Die Theologie ist ein breit gefächerter Bereich. Die Europäische Gesellschaft für Katholische Theologie bietet den Wissenschaftlern der jeweiligen Disziplinen die Möglichkeit, sich auszutauschen und zusammenzuarbeiten. Martin M. Lintner ist neuer Präsident des Forschungsnetzwerks.

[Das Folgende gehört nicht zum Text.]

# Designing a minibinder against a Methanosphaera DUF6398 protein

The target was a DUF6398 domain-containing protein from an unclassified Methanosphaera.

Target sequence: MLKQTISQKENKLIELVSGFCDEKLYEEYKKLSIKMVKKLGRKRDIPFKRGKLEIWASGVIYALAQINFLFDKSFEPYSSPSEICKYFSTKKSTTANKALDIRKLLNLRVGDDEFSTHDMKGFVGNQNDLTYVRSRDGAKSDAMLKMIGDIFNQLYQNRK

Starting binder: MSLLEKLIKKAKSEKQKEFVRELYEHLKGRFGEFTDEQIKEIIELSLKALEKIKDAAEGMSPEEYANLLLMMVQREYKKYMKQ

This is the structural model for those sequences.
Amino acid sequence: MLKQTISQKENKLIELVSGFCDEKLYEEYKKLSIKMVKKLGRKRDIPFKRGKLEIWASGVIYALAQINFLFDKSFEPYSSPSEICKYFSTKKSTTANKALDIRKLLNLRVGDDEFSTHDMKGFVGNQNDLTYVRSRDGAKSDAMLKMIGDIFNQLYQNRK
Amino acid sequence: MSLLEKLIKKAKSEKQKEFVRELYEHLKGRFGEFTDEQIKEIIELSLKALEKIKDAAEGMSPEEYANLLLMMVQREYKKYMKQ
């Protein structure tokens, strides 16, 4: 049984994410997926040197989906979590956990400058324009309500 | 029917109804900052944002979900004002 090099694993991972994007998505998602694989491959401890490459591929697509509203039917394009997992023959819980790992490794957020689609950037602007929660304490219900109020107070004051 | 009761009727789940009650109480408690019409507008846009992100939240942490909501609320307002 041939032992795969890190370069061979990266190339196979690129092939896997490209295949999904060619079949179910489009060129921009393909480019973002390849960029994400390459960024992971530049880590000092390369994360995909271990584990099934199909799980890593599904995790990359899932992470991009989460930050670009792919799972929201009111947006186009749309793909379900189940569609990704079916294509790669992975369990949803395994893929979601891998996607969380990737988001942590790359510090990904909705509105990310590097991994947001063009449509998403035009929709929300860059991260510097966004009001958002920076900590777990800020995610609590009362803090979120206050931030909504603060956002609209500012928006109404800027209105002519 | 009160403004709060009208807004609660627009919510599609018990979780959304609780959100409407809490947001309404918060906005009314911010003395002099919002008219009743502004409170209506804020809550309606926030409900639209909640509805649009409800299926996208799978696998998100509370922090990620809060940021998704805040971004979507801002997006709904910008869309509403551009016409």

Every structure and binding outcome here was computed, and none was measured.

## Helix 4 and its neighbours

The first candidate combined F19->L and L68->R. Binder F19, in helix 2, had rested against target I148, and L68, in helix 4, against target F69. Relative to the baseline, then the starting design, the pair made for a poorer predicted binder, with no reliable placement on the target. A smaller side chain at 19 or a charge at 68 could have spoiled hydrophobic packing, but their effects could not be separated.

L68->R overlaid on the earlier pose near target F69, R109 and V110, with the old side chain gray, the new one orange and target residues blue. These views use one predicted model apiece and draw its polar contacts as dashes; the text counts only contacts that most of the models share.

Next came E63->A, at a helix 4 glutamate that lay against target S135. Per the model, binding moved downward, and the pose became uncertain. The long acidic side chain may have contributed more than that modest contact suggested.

Über sprachliche und kulturelle Grenzen hinaus versucht der Europäische Theologenverband „die einzelnen theologischen Fächer miteinander immer wieder neu ins Gespräch zu bringen und international zu vernetzen“, sagt der Brixener Moral- theologe Martin M. Lintner. Insgesamt sind es mehr als 800 Theologen aus 20 europäischen Ländern, die der Gesellschaft angehören. Großes Augenmerk wird auf die Förderung der Jungwissenschaftler gelegt. In diesem Bereich will man gezielt Jungtheologen aus den mittel- und osteuropäischen Ländern in den gesamteuropäischen Bereich integrieren. „Entstanden ist die Gesellschaft 1989, zur Zeit des Mauerfalls. Ich glaube, es ist ein gegenseitiger Lernprozess zwischen der westlichen Theologie und der Theologie in Mittel- und Osteuropa, die lange durch einen staatlich verordneten Atheismus geprägt war. Unsere Gesellschaft bietet den Theologen ein Forum, sich mit diesen unterschiedlichen Situationen, aber auch mit den gemeinsamen Herausforderungen in Europa auseinanderzusetzen, mit denen wir als Theologen und als Kirche konfrontiert sind.“
Eingespannt
Aufgaben hat Pater Martin M. Lintner viele. Für Freizeitaktivitäten wie das Bergwandern bleibt momentan wenig Zeit. Neben seiner neuen Leitungsfunktion ist er Professor für Moraltheologie in Brixen, weiters unterrichtet er an der freien Universität in Bozen im „Studium Generale“ Ethik. Als Mitglied des Servitenordens, in den er 1993 eintrat, ist er außerdem aktiv in seiner Gemeinschaft in Innsbruck eingebunden. Kennengelernt hat er die Serviten in seiner Jugend über den Wallfahrtsort Maria Weißenstein in Südtirol, der ganz in der Nähe von Aldein liegt. Dort ist er gemeinsam mit seinen vier Brüdern auf einem Bergbauernhof aufgewachsen.